BEGIN Entries provided
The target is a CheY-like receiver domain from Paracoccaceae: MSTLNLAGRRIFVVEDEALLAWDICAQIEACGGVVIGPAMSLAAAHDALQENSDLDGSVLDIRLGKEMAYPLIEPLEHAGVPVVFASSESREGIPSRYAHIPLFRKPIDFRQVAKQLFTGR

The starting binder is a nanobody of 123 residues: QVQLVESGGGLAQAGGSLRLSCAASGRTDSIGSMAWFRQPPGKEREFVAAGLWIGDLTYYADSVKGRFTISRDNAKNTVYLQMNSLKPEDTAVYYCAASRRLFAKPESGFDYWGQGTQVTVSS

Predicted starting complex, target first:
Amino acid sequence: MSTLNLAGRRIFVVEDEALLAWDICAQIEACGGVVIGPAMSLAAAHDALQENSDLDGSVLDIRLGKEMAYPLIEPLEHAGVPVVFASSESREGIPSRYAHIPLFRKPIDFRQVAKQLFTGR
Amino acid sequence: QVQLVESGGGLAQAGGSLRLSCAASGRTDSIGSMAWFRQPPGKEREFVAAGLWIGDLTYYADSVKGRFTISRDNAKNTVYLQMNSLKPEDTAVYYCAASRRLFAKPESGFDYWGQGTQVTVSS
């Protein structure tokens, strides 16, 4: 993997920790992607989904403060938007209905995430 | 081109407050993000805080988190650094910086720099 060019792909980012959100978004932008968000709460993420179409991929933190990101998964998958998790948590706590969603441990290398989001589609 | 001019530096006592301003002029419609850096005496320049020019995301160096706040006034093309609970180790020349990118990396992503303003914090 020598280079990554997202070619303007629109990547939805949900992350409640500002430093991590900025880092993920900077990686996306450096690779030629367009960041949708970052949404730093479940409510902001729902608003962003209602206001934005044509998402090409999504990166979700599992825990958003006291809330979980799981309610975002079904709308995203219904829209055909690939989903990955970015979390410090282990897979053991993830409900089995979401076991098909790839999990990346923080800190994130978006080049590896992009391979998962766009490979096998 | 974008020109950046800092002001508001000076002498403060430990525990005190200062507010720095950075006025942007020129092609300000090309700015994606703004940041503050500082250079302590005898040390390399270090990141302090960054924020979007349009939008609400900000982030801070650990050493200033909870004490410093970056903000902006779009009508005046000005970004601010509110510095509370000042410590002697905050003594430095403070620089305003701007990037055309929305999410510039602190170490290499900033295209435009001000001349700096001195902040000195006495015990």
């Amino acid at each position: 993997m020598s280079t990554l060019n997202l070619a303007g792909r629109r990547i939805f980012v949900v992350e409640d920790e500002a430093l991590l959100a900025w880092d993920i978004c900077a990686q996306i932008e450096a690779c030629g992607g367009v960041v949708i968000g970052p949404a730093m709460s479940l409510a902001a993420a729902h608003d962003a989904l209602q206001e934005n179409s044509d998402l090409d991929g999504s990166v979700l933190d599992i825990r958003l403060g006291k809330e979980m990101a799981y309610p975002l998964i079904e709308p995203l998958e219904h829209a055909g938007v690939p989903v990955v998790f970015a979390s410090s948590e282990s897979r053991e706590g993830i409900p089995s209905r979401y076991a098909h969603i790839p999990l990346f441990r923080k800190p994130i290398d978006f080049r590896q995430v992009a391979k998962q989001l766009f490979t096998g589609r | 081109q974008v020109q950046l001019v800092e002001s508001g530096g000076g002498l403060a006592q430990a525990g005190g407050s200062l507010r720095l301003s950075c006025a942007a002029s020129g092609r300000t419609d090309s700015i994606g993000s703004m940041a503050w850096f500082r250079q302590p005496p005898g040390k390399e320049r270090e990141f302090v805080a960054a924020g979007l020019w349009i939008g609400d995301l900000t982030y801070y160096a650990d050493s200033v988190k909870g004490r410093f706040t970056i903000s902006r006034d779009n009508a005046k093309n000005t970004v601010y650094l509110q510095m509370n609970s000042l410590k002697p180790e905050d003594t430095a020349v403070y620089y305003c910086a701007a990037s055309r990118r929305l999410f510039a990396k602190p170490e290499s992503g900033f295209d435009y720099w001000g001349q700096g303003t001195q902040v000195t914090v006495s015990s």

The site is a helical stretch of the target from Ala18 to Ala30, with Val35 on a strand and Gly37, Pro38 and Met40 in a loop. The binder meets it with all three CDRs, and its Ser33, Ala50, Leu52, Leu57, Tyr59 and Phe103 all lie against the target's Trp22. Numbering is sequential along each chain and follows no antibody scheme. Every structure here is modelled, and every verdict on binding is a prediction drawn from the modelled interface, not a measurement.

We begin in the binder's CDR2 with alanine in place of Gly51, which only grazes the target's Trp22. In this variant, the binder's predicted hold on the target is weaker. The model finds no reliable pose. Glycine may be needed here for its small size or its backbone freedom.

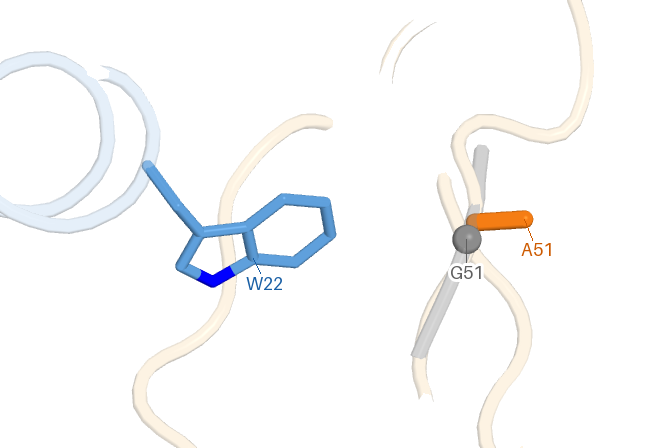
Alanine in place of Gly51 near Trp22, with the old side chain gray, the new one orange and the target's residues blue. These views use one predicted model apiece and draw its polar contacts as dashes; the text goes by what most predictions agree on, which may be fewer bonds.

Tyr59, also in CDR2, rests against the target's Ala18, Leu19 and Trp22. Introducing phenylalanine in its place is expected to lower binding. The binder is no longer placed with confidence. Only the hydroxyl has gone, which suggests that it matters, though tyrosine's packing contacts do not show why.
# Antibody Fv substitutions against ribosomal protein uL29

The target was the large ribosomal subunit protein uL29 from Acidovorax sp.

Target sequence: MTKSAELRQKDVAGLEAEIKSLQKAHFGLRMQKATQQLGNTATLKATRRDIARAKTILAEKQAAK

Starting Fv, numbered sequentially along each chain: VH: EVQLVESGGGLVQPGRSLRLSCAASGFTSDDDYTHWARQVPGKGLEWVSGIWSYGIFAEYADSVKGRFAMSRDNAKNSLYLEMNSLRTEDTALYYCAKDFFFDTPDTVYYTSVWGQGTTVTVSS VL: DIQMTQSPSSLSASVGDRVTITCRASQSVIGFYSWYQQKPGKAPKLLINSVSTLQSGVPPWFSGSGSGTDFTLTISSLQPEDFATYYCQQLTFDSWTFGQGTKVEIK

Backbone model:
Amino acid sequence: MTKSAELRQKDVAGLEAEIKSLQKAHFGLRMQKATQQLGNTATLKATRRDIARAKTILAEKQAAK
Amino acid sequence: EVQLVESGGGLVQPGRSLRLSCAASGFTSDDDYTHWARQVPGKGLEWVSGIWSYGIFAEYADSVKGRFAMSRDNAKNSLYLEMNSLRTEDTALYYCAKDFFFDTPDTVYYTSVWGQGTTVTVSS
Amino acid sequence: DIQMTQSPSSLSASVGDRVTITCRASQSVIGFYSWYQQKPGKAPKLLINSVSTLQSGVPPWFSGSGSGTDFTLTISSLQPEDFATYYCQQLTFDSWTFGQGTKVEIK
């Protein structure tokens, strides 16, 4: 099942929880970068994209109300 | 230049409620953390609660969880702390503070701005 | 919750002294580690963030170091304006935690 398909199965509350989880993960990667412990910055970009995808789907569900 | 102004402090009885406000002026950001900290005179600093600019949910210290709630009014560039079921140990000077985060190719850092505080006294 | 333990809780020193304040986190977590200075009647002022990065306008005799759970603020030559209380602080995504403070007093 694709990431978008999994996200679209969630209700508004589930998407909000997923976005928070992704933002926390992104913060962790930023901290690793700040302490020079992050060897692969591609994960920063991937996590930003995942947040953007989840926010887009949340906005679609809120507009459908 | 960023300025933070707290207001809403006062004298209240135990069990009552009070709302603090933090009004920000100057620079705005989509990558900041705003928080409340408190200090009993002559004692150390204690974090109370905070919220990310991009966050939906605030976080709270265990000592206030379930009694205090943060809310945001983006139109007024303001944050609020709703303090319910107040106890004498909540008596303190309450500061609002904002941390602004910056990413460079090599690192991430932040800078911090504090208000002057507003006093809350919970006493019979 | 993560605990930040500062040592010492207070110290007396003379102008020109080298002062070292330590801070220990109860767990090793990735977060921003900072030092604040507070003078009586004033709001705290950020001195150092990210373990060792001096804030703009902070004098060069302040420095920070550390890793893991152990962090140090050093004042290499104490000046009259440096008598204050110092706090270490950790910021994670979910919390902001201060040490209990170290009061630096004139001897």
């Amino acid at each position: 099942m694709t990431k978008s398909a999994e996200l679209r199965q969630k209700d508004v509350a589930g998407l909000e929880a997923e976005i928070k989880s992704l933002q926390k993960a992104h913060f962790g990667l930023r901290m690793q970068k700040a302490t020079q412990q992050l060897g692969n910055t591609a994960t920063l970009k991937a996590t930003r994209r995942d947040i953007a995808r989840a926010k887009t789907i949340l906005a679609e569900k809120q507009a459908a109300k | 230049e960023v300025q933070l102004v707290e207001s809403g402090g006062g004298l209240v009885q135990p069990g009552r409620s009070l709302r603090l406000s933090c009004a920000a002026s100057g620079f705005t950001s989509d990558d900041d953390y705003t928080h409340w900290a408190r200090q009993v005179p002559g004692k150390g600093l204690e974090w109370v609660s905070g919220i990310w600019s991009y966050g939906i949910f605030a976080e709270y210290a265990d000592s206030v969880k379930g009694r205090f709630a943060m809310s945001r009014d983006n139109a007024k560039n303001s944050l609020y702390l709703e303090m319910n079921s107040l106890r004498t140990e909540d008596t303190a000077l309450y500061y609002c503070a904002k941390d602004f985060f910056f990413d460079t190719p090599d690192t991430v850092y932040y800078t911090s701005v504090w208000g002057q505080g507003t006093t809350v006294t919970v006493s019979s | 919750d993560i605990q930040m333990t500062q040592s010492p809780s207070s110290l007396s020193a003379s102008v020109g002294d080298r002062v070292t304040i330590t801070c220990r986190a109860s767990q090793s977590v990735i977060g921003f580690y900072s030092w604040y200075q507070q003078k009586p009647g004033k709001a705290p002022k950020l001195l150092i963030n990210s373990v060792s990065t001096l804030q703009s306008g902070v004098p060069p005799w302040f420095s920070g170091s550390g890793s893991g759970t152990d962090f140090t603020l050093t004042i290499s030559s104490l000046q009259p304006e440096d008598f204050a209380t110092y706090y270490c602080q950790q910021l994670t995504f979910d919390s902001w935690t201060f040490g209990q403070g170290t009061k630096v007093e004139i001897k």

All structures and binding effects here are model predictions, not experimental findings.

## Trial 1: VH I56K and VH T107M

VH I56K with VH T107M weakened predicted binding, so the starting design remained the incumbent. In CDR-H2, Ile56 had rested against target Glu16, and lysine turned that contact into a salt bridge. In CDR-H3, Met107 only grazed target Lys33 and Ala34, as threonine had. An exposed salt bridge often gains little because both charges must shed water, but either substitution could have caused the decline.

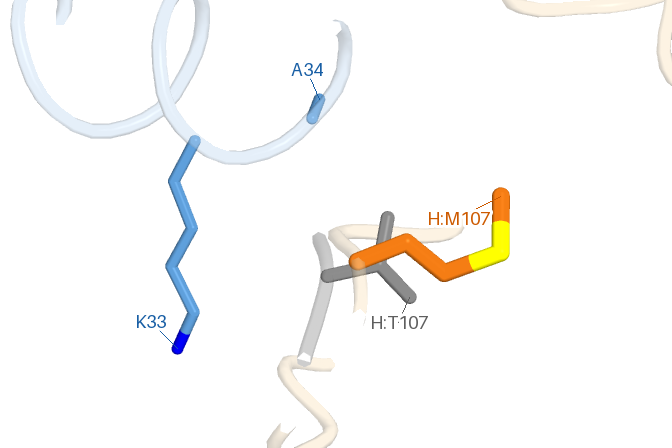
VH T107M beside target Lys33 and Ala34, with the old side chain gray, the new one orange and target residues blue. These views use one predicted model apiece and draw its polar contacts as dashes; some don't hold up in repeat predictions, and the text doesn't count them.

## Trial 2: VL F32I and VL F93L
END Entries provided
● **Assignment**
Look through the entries for lines containing the word "MSTLNLAGRRIFVVEDEALLAWDICAQIEACGGVVIGPAMSLAAAHDALQENSDLDGSVLDIRLGKEMAYPLIEPLEHAGVPVVFASSESREGIPSRYAHIPLFRKPIDFRQVAKQLFTGR" and return each one.

● **Answer for this exercise**
The target is a CheY-like receiver domain from Paracoccaceae: MSTLNLAGRRIFVVEDEALLAWDICAQIEACGGVVIGPAMSLAAAHDALQENSDLDGSVLDIRLGKEMAYPLIEPLEHAGVPVVFASSESREGIPSRYAHIPLFRKPIDFRQVAKQLFTGR
Amino acid sequence: MSTLNLAGRRIFVVEDEALLAWDICAQIEACGGVVIGPAMSLAAAHDALQENSDLDGSVLDIRLGKEMAYPLIEPLEHAGVPVVFASSESREGIPSRYAHIPLFRKPIDFRQVAKQLFTGR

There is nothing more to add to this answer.